- Kochanie, dlaczego nic nie jesz? - spytała mama. Siedziałam przy stole i tępo patrzyłam się w ścianę na przeciw mnie.
- Nie jestem głodna, mamo. - mruknęłam i spuściłam głowę. - Mogę iść do pokoju? - spytałam.
- Oczywiście. - powiedziała, a ja szybko wstałam. Wbiegłam schodami na górę i wpadłam do swojego pokoju. Rzuciłam się na łóżko i wtuliłam twarz w poduszkę. Usłyszałam pukanie do drzwi, więc podniosłam głowę i spojrzałam w tamtą stronę. Zobaczyłam Louis'a, który opierał się o framugę drzwi.
- Co się dziś stało? - spytał i wszedł do pokoju, zamykając przy okazji drzwi.
- Nic. - burknęłam i usiadłam na łóżku.
- Ktoś Ci coś powiedział? - spytał i usiadł na łóżku obok mnie.
- Nikt mi nic nie powiedział, Lou. Po prostu mam zły humor. - powiedziałam. Brunet westchnął i spojrzał na mnie.
- Jakby się coś działo, masz do mnie od razu przyjść. - powiedział, a ja przytaknęłam głową. Pocałował mnie w czoło i wyszedł z mojego pokoju.
Gdybyś tylko wiedział.
***
Następnego dnia Louis podwiózł mnie do szkoły. Pożegnałam się z nim i ruszyłam w stronę wejścia do budynku. Widziałam jak Alice i cała reszta wchodzi do szkoły, więc zatrzymałam się i poczekałam aż wszyscy wejdą. Nie chciałam na nią patrzeć po tym co mi powiedziała. Gdy tylko Zayn wszedł do szkoły szybkim krokiem ruszyłam do wejścia. Otworzyłam ciężkie drzwi i weszłam do budynku. Ścisnęłam mocniej moje książki i ruszyłam w stronę szafki.
- Mercy! - usłyszałam. Nie odwróciłam się, bo wiedziałam kto mnie woła. - Mercy, czekaj! - gdy byłam już prawie przy szafce poczułam uścisk na nadgarstku i zostałam odwrócona w przeciwną stronę. - Unikasz mnie? - spytał.
- Po prostu się spieszę. Przepraszam Niall. - powiedziałam.
- Powiesz mi co się tak na prawdę stało? - zapytał i skrzyżował ręce na klatce piersiowej. - Jakoś nie wierzę w śmierć Twojej babci. - powiedział.
- Może zapytaj swoją dziewczynę. - powiedziałam cicho i odwróciłam się. Po co ja mu to powiedziałam?
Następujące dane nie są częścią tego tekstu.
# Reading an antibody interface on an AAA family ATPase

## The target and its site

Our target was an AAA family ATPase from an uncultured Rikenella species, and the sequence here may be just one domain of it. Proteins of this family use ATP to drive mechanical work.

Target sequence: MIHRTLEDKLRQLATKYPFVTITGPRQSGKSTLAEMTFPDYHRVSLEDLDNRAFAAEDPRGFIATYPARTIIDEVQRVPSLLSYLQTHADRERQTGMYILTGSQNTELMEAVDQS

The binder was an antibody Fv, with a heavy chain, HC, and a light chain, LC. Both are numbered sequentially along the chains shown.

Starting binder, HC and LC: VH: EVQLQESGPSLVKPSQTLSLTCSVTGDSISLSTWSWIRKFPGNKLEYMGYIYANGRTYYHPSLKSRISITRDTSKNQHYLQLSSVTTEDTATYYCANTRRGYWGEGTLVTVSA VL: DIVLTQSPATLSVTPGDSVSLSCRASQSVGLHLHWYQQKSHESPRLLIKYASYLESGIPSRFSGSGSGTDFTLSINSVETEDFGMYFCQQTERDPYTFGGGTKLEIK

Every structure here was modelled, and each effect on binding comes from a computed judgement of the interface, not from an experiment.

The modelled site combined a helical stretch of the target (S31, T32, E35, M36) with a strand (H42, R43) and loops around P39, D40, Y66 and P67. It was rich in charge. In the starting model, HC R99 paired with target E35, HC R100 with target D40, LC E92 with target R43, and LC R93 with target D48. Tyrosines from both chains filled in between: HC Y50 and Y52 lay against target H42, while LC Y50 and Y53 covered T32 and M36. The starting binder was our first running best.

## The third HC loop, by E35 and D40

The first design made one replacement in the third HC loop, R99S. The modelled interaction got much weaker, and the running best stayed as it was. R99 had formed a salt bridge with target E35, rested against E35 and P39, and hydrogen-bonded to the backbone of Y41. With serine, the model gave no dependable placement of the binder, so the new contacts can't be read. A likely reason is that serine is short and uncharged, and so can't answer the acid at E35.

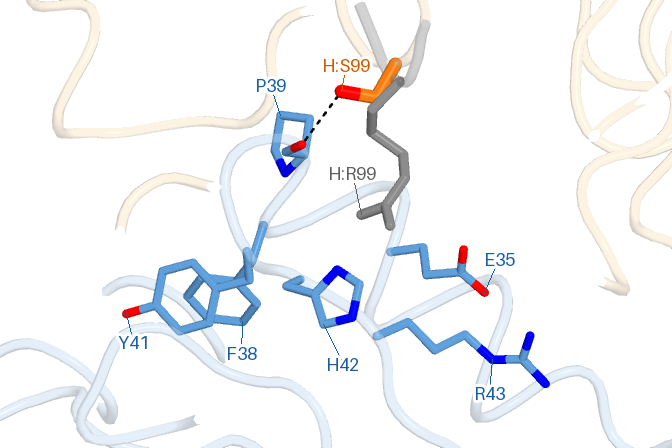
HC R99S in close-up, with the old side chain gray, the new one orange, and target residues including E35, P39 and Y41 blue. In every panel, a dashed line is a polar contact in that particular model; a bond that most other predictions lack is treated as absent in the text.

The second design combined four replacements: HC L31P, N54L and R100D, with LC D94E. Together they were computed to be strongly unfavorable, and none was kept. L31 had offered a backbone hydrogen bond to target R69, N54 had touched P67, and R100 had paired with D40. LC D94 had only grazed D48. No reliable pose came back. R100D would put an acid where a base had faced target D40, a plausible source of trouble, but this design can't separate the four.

Teraz już na pewno nie będę miała życia w tej szkole.
*Niall pov*
- Co Ty jej powiedziałaś? - spytałem wściekły.
- Nie wiem o czym mówisz. - powiedziała.
- Alice wyzwała wczoraj Mercy od grubych i brzydkich. - odezwała się Hannah.
- Alice. - warknąłem.
- Daj się chociaż trochę zabawić. - powiedziała z uśmiechem.
- To był zakład, który sama wymyśliłaś. Już prawie poszła ze mną do kina, a Ty wszystko zepsułaś. - powiedziałem zły. Odszedłem od znajomych i ruszyłem w kierunku Mercy. Nie było jej przy szafce, więc ruszyłem głównym korytarzem, aż w końcu ją znalazłem. Stała przy tablicy ogłoszeń i uważnie coś czytała. Podszedłem do niej i sprawdziłem co przykuło jej uwagę.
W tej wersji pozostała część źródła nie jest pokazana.